I watched a trilogy of sorts of Sergio Corbucci movies this weekend. Two of them I own. Django, which I just bought, and The Great Silence, which I purchased last Christmas with a gift card. Corbucci, in my mind, is the second best writer/director of spaghetti westerns behind only his buddy Sergio Leone, the man who brought us The Good, the Bad and the Ugly, and Once Upon a Time in the West.

The Great Silence
My favorite of these three movies. The Great Silence is unique in that it's set in the dead of winter in Utah and the cold, snowy terrain is as much of a character as Silence himself, so named because bounty killers cut his throat as a child rendering him mute.

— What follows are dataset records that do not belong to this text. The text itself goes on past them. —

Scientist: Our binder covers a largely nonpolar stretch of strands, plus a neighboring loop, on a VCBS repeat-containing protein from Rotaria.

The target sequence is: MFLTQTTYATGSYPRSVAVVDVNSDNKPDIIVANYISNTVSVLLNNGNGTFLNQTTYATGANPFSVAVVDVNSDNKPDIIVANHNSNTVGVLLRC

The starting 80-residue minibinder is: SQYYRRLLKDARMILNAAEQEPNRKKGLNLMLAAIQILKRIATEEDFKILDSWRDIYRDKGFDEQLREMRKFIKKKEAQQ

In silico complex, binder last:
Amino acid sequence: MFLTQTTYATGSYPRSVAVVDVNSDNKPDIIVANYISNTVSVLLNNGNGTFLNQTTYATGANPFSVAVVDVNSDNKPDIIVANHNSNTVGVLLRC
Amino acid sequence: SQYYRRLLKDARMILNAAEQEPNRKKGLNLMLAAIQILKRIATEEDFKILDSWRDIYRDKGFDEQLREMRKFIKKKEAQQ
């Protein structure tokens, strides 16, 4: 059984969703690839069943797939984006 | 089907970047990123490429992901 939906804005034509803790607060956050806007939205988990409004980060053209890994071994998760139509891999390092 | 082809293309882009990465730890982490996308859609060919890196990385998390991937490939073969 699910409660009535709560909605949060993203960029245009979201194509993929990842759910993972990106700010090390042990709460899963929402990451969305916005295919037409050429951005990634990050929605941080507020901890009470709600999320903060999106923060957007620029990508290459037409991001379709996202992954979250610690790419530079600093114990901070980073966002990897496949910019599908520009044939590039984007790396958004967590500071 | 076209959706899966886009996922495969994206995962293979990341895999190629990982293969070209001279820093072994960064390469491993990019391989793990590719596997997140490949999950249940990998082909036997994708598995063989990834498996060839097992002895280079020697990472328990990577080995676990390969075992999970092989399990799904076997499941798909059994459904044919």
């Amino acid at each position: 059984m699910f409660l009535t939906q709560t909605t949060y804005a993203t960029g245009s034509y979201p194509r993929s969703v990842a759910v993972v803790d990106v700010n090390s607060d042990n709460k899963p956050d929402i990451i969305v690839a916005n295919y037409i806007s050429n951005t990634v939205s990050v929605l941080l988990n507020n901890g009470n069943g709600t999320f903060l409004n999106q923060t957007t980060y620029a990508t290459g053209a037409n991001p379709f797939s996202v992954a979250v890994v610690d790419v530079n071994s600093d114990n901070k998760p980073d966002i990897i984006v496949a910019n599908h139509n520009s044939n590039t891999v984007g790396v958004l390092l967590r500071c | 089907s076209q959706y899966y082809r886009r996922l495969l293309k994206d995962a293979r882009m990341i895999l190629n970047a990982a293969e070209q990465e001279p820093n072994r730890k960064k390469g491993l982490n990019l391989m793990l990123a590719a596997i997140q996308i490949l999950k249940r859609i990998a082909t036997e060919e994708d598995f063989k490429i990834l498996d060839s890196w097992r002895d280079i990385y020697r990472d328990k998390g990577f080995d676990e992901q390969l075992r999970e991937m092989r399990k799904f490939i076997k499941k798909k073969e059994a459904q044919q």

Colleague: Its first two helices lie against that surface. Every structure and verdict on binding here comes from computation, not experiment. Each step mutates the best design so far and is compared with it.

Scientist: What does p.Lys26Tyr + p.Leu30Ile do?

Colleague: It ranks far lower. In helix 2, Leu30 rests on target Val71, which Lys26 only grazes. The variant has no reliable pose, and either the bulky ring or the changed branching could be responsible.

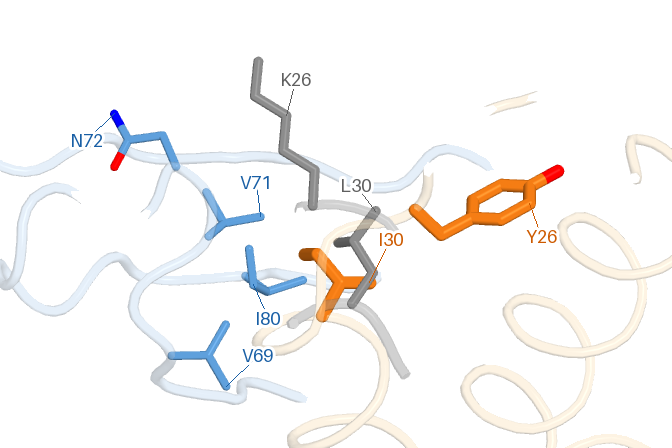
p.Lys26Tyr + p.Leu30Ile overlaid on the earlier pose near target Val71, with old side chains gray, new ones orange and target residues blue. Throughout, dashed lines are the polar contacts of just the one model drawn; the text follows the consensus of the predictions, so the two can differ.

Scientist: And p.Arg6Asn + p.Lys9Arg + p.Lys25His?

His life has been a never ending quest for revenge against any and all bounty killers, because not only did they scar him for life physically, they also killed his father.

Anyway, that's enough of the back story. If you've seen all of Leone's movies and are just itchin' to see another spaghetti western, this is your best choice as far as I am concerned.

The DVD extra features contain a happy ending which is downright hilarious, too.

8.5 stars out 10.

The Hellbenders
In case you are wondering, a hellbender is a giant salamander. This is a story about some Confederate soldiers, who call themselves the Hellbenders (think Flying Hellfish), and steal a convoy of money with which they hope to revive the Civil War.

I really liked this one, because the story was original and well written and the ending caught me by surprise, which isn't hard to do admittedly (will Nemo escape? will his father find him in time? I just don't know. I just don't know).

I don't own it yet, but its definitely a contender for my collection.

8.0 stars out of 10.

Django
This movie gets all the hype. An international following, cultish even. Franco Nero is an Italian version of Clint Eastwood... Many unauthorized (and bad) sequels... Blah blah blah. I fell victim to the hype and bought Django. It was pretty cheap so I'm not too worried about it.

Can't say that I was too impressed with it though. The story was pretty standard other than Django dragging a coffin around wherever he went. The set design reminded me of any 1950s western with painted backdrops and a saloon that John Wayne could have been filmed in. And the acting was rather wooden and not dynamic.

I judge it harshly perhaps, and I might appreciate it more after another viewing, but I'll still give it 7 stars out of 10.